JBL’s Tour One M3 headphones reached market with the clever suitcase transmitter that lets you pull audio from airplane seats or older 3.5mm sources—useful for travel—alongside solid battery life and spatial sound. Unfortunately, tariffs nudged the price up after launch.

The Lenovo Legion Go S is instructive: the Windows model underperformed relative to expectations, but a later SteamOS variant unlocked smoother game performance, proving software choices matter as much as silicon. If you care about handheld PC gaming, follow the SteamOS line closely—Valve’s platform keeps evolving with the handheld space; Valve even added a low-power, display-off download mode recently to help portable users download on the go.

Prototypes that stayed prototypes (for now)

Not every striking demo survived contact with supply chains. MSI’s Project Zero X—a gorgeous, cable-free motherboard and case concept—remains mostly a trade-show artifact because its parts are too proprietary to scale. The Kirin Electric Salt Spoon, a lip-tingling gadget designed to amplify umami with a tiny electric current, attracted headlines but largely stayed regional and niche; English-language distribution was minimal.

Roborock’s Saros Z70, with its robotic arm, shipped fast but felt more like a first-gen novelty: capable in limited situations (hard floors, a handful of object types) and expensive for what it does. Some tech demos are better described as “aspirational” than “practical” right now.
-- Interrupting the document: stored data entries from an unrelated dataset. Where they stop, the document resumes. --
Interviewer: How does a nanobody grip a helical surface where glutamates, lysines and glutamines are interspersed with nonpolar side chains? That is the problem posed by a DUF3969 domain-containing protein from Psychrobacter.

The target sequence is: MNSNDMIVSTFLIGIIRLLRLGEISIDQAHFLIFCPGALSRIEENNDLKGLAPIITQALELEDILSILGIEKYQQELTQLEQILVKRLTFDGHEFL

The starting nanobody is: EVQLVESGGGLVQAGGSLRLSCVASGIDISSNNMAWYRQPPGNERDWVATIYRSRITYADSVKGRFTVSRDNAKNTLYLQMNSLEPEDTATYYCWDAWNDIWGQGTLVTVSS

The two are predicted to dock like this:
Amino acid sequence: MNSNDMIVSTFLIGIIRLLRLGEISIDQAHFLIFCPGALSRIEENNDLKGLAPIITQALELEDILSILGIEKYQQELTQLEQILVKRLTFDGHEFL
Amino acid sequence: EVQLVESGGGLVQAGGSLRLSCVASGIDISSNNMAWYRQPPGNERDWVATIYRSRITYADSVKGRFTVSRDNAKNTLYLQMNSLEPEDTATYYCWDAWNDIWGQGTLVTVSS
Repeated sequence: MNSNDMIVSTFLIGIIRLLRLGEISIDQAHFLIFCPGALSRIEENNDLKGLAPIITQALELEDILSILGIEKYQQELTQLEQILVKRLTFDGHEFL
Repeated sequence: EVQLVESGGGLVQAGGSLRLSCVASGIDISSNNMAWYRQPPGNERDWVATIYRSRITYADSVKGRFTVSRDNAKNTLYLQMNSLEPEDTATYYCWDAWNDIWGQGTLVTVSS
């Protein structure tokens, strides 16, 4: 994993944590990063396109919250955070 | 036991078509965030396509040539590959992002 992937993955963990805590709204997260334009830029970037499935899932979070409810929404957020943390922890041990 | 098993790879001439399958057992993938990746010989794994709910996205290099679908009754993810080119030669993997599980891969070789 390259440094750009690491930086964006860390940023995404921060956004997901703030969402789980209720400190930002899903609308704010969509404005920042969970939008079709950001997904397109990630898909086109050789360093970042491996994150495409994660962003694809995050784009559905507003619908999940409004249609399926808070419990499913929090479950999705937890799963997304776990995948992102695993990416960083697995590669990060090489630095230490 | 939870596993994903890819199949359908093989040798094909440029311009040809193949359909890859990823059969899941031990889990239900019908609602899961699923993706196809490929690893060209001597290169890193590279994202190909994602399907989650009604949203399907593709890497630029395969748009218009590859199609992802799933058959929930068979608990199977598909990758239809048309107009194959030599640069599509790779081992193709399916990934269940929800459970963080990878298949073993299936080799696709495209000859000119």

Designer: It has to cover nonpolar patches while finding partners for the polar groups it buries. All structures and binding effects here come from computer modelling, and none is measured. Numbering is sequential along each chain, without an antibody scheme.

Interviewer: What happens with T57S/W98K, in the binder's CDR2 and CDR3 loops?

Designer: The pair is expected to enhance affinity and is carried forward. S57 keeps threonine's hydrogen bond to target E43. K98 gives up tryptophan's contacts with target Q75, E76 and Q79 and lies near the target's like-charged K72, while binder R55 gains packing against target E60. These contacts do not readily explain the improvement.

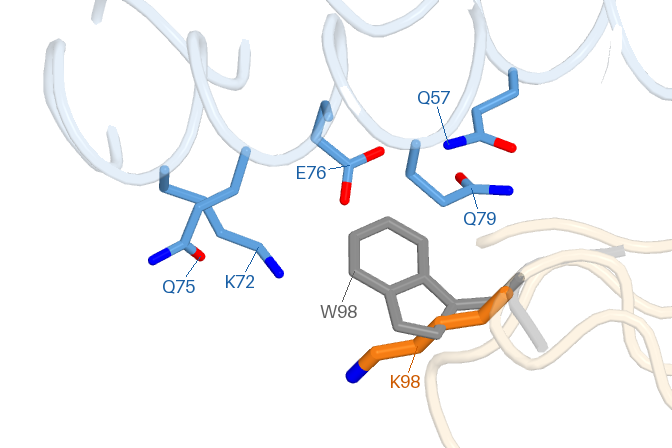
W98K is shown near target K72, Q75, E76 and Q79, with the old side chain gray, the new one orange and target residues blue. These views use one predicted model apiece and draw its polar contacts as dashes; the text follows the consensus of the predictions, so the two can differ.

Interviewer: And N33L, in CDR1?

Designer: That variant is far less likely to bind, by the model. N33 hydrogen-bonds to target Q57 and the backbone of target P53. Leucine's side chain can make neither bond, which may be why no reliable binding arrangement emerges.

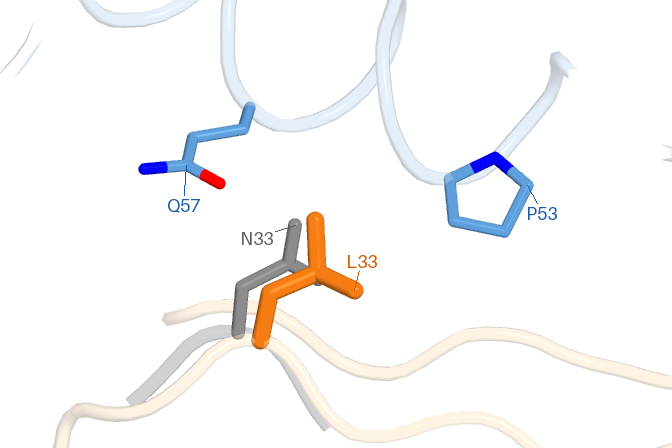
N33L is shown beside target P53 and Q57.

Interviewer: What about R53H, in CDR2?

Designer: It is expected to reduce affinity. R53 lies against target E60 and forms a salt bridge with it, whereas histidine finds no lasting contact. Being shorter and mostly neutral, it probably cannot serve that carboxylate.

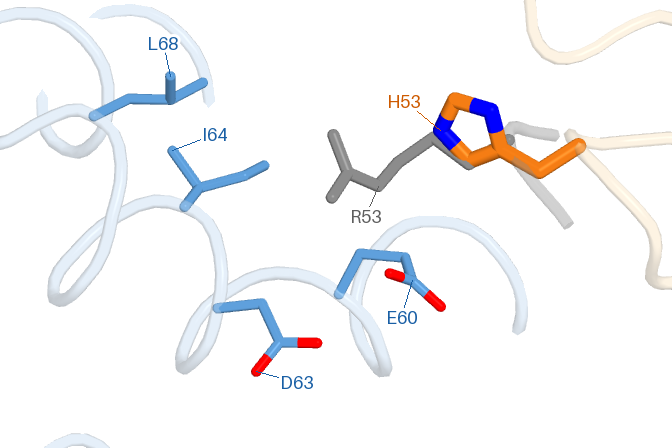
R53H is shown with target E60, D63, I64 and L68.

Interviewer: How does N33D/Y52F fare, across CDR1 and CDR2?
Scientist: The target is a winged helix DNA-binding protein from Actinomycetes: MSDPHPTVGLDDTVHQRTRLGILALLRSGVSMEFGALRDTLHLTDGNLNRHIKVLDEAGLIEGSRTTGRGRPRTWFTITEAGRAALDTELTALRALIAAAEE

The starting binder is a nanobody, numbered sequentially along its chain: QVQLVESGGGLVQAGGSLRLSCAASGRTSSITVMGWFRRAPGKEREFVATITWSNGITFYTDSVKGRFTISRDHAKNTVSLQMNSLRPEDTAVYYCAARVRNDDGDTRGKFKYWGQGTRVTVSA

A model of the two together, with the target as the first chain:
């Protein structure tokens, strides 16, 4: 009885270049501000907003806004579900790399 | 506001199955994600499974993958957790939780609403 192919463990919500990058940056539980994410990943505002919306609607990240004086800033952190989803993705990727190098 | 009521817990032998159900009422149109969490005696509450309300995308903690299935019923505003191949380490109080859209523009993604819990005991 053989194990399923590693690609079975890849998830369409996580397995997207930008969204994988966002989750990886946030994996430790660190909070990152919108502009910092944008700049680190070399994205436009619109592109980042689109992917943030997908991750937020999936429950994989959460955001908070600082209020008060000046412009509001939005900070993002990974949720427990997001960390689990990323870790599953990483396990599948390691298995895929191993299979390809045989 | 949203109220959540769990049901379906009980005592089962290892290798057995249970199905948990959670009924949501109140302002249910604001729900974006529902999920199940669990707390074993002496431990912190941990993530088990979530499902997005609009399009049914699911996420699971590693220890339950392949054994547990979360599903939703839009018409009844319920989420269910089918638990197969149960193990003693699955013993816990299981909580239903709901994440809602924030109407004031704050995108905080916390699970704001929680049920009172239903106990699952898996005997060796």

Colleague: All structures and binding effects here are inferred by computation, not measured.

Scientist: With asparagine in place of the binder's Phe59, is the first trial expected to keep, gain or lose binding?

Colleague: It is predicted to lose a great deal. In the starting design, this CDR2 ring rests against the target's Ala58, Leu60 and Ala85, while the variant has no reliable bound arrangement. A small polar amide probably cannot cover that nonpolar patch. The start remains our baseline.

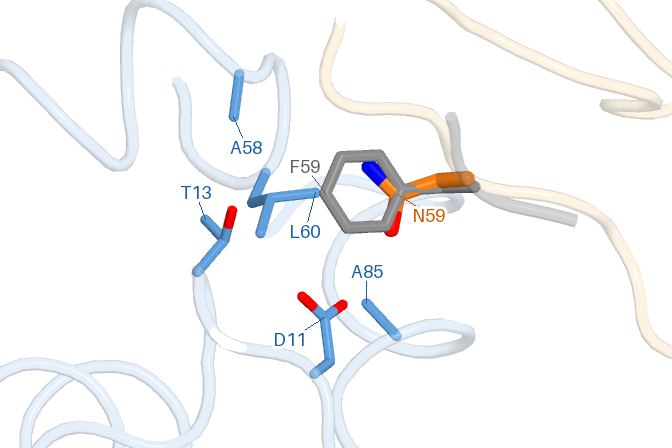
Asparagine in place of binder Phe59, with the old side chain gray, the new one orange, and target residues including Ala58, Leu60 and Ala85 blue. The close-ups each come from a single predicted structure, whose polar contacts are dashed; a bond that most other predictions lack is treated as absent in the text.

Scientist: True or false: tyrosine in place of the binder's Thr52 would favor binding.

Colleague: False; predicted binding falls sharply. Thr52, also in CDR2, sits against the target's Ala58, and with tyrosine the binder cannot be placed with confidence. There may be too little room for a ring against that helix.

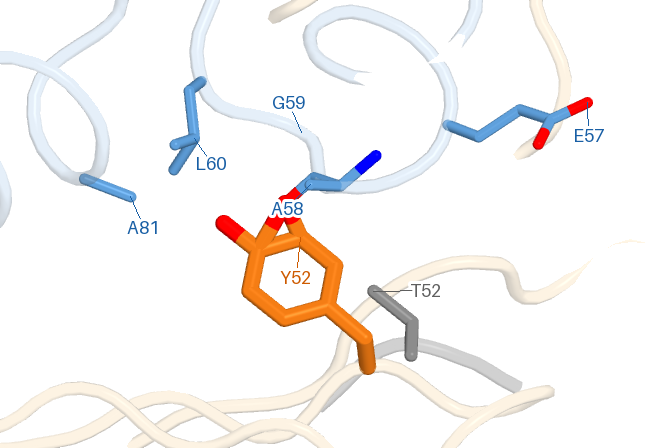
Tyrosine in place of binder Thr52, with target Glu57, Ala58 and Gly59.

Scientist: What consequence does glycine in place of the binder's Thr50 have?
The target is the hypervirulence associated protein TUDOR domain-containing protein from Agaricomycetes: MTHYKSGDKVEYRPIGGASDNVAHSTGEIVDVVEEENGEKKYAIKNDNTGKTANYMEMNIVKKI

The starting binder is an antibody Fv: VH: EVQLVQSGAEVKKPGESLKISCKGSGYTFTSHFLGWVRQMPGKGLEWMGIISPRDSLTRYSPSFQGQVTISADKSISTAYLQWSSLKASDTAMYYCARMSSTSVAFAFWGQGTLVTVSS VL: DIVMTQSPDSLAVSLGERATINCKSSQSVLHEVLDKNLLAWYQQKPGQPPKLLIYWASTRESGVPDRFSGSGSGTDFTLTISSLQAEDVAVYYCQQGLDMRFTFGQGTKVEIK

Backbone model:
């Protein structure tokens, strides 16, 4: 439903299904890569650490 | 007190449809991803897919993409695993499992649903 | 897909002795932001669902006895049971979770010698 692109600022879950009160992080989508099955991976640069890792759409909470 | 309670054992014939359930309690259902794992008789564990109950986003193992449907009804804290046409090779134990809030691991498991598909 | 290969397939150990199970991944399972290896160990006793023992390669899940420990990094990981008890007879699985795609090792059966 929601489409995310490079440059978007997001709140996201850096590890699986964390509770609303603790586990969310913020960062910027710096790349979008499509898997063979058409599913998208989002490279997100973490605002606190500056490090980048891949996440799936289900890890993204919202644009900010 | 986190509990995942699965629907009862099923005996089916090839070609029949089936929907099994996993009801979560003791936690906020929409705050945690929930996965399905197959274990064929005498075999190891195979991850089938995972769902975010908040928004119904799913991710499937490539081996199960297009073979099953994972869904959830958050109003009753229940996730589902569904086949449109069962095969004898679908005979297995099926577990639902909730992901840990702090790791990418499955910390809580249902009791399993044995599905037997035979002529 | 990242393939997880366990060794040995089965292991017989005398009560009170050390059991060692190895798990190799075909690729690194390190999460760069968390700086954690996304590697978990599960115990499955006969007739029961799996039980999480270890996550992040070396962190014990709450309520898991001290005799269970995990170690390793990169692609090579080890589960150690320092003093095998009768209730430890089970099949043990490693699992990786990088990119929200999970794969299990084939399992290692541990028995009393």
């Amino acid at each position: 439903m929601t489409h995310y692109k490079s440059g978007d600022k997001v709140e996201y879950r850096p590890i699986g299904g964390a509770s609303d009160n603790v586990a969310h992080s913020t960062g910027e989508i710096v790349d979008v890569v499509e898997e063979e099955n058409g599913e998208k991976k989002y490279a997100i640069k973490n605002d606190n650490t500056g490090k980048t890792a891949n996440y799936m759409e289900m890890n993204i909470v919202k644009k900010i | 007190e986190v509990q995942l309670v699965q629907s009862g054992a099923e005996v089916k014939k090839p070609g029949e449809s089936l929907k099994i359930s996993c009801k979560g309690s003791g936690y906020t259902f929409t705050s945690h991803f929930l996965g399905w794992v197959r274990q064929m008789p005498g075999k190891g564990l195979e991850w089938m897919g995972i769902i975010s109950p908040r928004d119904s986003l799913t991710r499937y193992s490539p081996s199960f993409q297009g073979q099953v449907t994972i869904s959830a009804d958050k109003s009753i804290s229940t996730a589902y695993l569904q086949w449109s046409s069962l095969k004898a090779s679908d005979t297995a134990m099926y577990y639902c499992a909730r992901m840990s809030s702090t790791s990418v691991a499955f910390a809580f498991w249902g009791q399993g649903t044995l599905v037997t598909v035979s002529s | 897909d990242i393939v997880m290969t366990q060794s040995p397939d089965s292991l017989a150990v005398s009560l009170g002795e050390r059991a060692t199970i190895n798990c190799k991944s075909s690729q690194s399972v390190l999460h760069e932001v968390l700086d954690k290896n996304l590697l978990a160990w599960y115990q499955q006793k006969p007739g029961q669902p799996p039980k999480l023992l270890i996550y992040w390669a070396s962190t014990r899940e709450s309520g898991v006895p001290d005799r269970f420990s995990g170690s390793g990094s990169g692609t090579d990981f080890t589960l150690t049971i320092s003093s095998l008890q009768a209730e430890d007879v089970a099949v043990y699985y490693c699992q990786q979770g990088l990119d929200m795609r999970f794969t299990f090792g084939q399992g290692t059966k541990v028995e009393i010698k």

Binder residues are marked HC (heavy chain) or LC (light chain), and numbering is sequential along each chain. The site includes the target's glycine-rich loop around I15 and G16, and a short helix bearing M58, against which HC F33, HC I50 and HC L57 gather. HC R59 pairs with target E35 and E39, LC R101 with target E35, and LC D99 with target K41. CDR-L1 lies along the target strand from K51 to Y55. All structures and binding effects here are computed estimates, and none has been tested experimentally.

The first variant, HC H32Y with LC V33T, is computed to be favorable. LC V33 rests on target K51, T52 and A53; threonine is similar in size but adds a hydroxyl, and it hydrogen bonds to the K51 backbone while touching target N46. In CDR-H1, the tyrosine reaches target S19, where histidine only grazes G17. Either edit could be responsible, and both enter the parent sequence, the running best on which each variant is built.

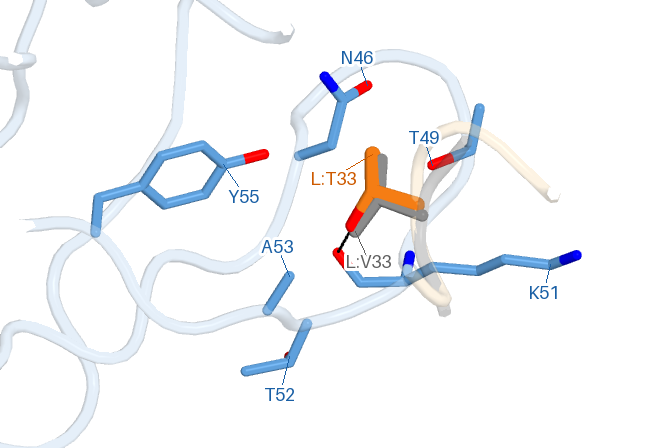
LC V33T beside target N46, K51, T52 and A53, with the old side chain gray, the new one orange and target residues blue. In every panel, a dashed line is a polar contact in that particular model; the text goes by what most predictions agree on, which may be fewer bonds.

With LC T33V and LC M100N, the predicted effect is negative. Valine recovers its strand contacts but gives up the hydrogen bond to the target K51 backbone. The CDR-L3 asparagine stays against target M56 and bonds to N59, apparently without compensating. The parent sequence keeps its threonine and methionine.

Products that stumbled after launch

HMD’s OffGrid puck—an inexpensive satellite SOS puck for phones—showed promise but customers reported inconsistent connectivity and thin support, and the ongoing service fees dampened adoption, especially as carriers and phone makers expand native satellite emergency options.

Wearables also produced mixed results. Circular’s Ring 2 and Ozlo’s Sleepbuds both shipped but suffered from software and feature delays: laggy apps, slow syncing, or promised sleep-tracking features arriving late or incomplete.

Small companies that made real progress

Not every success is consumer-facing. Flint, a Singapore startup touting a safer, flexible-paper battery concept, quietly moved from prototypes to early production and announced collaborations with established device makers. Those quiet supply-chain wins are the sort of thing that quietly power bigger launches a year or two later.

Why CES still matters (even if companies don’t all ship)

CES isn’t just about products you can buy tomorrow. It’s an industry calendar that surfaces ideas—new form factors, simulation tools, and developer platforms—that eventually percolate into phones, factories, and cars. Case in point: AR wearables like the XReal One Pro found a practical niche as travel productivity gear, while Samsung and others continue to push XR strategies globally, indicating the category’s long game is far from finished.

Journalists and engineers still pack the same essential tools for the show—many carry a dependable MacBook or two for writing, testing, and editing on the move—but what people take home from CES this year is less about one hero device and more about cross-category ideas: better simulation stacks for robots, smarter integration in smart homes, and XR that actually solves a workflow problem.

If you scan CES 2026’s expanded awards lineup and the dozens of categories brands are chasing, the show remains a useful bellwether: the companies that pair realistic pricing, solid software support, and clear use cases are the ones that tend to move from booth demo to customer doorstep. The rest? They give the industry something provocative to argue about—until the next January rolls around and the floors light up again.